🤖 AI Summary
This study addresses the challenge of early in-hospital stroke detection, which is hindered by the lack of continuous pre-event physiological signals. Focusing on hospitalized patients already under continuous monitoring, the authors precisely pinpoint stroke onset times by integrating clinical notes—extracted with large language model (LLM) assistance and validated by physicians—and extract hemodynamic features from photoplethysmography (PPG) signals. A ResNet-1D temporal model is developed to predict stroke risk across multiple time windows. The work demonstrates, for the first time in real-world datasets (MIMIC-III and MC-MED), that PPG signals exhibit high predictive power 4–6 hours before stroke onset, achieving F1 scores of 0.9406 and 0.9888, respectively. These findings advance stroke detection from reactive clinical response toward proactive physiological monitoring.
📝 Abstract
The absence of pre-hospital physiological data in standard clinical datasets fundamentally constrains the early prediction of stroke, as patients typically present only after stroke has occurred, leaving the predictive value of continuous monitoring signals such as photoplethysmography (PPG) unvalidated.
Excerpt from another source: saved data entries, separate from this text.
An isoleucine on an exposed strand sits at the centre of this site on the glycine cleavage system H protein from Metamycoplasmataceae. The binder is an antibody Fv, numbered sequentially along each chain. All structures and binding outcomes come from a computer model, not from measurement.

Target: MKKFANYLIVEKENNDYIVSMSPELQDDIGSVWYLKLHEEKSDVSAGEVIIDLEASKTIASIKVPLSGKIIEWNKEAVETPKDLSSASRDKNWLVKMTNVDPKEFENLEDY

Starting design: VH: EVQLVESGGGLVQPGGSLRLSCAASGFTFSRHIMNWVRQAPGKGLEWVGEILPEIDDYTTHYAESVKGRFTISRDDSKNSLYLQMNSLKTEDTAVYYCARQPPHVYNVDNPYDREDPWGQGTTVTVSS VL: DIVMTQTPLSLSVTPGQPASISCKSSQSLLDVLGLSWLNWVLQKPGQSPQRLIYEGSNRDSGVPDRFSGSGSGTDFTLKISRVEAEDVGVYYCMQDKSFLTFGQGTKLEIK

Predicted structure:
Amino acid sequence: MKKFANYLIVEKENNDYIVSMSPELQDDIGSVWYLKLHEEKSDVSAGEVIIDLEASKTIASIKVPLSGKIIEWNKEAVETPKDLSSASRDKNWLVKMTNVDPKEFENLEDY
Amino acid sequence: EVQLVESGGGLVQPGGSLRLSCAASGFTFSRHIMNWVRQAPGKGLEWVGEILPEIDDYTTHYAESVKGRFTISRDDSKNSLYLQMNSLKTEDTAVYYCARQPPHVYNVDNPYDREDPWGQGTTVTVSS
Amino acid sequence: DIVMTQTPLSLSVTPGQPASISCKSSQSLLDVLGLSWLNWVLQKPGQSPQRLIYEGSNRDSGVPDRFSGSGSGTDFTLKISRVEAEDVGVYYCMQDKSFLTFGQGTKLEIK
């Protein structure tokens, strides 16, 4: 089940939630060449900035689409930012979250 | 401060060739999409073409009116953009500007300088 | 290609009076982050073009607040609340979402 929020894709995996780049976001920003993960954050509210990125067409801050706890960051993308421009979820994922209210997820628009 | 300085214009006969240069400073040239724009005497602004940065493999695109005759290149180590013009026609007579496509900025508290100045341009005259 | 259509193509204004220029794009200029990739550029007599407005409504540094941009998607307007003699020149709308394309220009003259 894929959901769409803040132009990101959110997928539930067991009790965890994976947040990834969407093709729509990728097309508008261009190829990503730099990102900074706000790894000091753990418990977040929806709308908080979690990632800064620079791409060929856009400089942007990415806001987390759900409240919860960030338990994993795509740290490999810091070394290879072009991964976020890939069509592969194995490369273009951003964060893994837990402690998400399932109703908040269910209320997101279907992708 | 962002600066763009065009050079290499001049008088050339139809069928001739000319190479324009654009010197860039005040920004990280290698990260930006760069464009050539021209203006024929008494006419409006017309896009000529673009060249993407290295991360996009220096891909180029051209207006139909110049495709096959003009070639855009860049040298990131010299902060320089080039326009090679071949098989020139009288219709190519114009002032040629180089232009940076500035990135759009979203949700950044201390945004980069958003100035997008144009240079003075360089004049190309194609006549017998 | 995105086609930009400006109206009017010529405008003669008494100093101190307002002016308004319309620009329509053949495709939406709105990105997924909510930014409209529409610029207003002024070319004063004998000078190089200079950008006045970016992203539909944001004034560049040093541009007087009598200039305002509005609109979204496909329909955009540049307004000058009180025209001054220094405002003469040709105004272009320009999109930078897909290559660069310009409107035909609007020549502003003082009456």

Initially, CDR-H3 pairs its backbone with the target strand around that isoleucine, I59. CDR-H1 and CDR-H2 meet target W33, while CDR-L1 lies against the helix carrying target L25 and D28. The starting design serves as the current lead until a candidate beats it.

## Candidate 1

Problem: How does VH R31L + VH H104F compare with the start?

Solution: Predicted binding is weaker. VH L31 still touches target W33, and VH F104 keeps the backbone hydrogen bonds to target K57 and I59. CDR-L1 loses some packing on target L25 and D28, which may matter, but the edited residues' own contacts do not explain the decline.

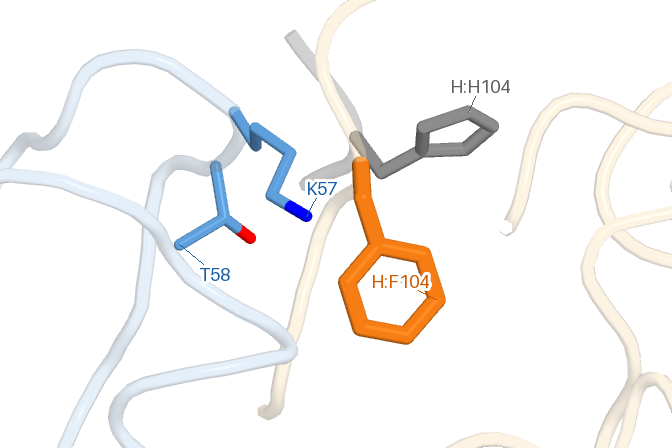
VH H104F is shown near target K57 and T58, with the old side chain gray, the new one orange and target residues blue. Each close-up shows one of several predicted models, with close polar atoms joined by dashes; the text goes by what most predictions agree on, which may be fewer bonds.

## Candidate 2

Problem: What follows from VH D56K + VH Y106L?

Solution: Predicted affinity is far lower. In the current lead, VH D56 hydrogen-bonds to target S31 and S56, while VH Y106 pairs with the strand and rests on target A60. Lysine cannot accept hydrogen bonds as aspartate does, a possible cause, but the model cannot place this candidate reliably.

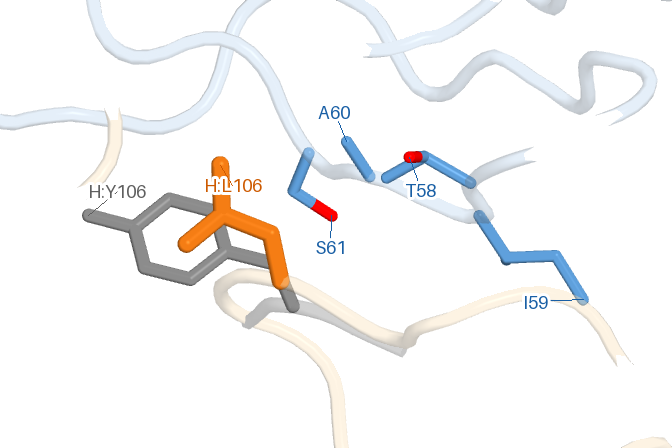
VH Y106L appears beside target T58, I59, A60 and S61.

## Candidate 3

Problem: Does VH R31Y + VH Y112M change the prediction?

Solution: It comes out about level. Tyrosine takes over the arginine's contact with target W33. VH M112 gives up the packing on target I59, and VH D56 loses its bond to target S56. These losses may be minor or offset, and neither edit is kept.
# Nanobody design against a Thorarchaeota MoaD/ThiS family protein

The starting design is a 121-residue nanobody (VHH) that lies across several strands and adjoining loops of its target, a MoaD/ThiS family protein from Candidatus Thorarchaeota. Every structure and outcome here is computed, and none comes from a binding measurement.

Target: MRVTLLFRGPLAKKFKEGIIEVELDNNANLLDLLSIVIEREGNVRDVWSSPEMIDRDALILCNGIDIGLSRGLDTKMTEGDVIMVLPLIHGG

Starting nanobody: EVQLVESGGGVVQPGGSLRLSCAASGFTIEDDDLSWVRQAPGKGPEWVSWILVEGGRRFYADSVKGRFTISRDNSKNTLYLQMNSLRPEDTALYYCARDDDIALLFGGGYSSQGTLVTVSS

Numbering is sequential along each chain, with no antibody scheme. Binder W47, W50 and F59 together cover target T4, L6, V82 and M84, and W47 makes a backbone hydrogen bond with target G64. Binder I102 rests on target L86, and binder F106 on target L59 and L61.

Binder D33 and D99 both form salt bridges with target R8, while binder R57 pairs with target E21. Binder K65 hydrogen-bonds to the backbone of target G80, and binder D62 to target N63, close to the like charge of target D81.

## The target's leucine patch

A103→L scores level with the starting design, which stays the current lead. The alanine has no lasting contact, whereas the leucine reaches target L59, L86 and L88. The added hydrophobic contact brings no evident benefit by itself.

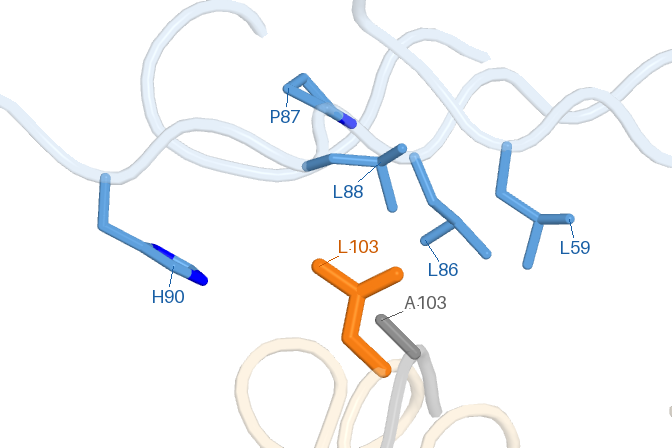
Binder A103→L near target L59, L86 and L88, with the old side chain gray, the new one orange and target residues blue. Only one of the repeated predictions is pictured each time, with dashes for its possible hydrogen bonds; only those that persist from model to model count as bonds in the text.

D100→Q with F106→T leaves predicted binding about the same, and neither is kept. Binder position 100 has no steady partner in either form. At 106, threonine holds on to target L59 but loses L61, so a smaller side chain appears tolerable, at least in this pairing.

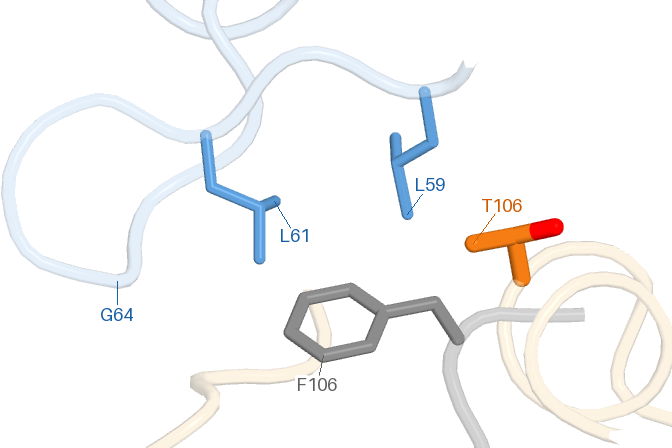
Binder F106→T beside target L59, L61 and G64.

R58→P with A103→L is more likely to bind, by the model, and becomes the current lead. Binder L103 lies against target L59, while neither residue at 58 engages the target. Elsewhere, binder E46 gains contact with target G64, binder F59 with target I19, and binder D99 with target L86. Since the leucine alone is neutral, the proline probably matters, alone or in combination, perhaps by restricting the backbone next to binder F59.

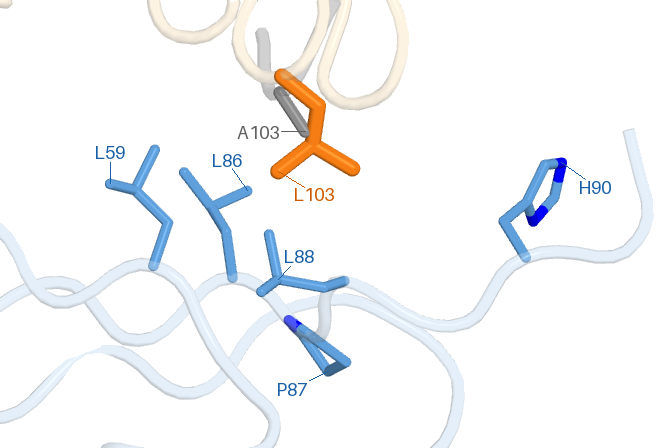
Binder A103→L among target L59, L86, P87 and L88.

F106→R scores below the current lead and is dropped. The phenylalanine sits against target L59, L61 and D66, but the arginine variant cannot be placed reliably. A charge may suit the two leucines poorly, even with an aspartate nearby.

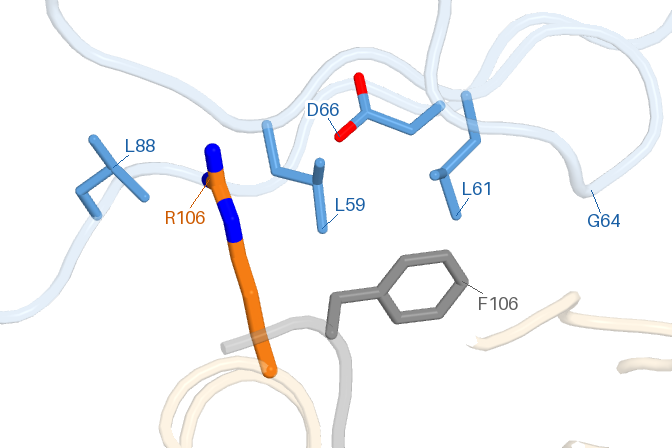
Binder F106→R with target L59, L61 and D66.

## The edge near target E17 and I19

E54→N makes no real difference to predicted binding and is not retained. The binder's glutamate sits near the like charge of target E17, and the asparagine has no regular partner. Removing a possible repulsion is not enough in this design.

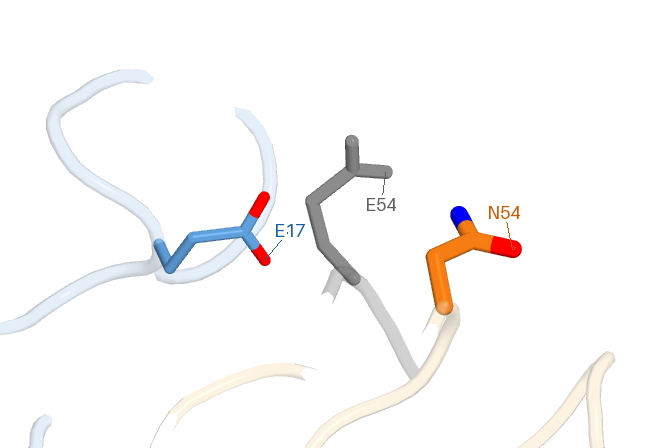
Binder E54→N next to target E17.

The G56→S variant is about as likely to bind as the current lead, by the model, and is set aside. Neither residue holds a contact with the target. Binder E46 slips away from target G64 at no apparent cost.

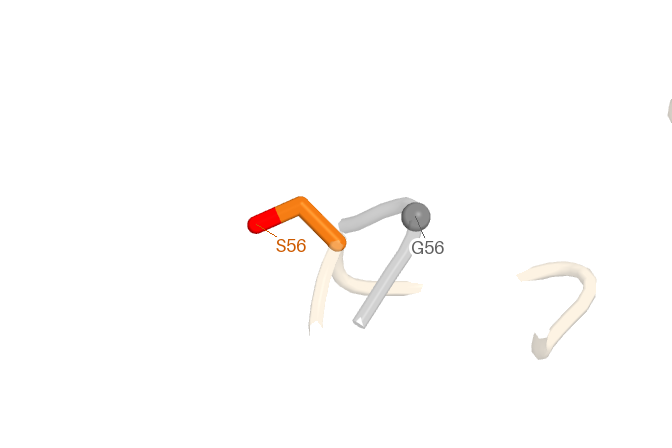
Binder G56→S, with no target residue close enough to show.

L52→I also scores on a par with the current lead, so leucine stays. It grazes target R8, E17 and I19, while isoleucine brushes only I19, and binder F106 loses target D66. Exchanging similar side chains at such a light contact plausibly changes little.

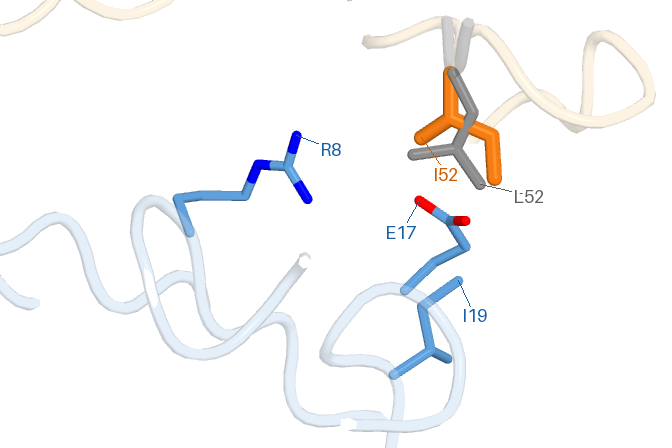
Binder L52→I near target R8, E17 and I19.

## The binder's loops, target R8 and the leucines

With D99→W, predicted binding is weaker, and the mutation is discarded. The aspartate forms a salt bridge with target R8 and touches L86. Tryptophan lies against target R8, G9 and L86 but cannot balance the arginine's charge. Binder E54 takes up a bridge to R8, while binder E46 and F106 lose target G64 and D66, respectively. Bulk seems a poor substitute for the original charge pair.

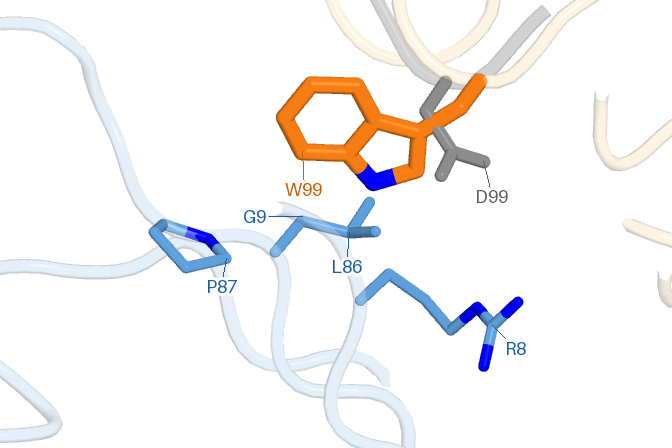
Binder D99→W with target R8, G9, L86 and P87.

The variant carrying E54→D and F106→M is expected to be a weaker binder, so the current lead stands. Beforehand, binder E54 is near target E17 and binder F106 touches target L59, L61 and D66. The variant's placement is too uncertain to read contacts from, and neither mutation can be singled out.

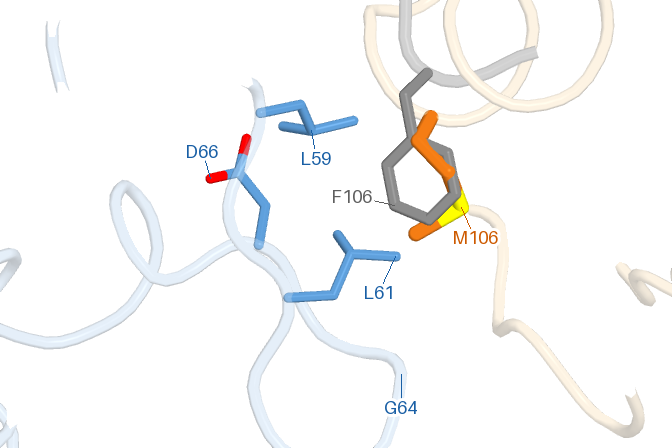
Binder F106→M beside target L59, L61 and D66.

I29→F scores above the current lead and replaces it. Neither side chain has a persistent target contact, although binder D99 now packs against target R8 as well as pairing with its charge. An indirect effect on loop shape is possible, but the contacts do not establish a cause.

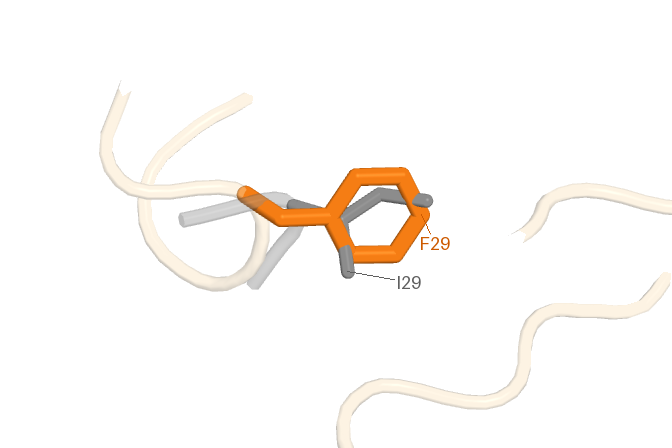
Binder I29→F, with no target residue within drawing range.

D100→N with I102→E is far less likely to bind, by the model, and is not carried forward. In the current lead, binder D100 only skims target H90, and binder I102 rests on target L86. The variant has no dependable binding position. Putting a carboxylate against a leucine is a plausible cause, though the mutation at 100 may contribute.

In this work, we overcome this limitation by focusing on a rare but clinically critical cohort - patients who suffered stroke during hospitalization while already under continuous monitoring - thereby enabling the first large-scale analysis of pre-stroke PPG waveforms aligned to verified onset times. Using MIMIC-III and MC-MED, we develop an LLM-assisted data mining pipeline to extract precise in-hospital stroke onset timestamps from unstructured clinical notes, followed by physician validation, identifying 176 patients (MIMIC) and 158 patients (MC-MED) with high-quality synchronized pre-onset PPG data, respectively. We then extract hemodynamic features from PPG and employ a ResNet-1D model to predict impending stroke across multiple early-warning horizons. The model achieves F1-scores of 0.7956, 0.8759, and 0.9406 at 4, 5, and 6 hours prior to onset on MIMIC-III, and, without re-tuning, reaches 0.9256, 0.9595, and 0.9888 on MC-MED for the same horizons. These results provide the first empirical evidence from real-world clinical data that PPG contains predictive signatures of stroke several hours before onset, demonstrating that passively acquired physiological signals can support reliable early warning, supporting a shift from post-event stroke recognition to proactive, physiology-based surveillance that may materially improve patient outcomes in routine clinical care.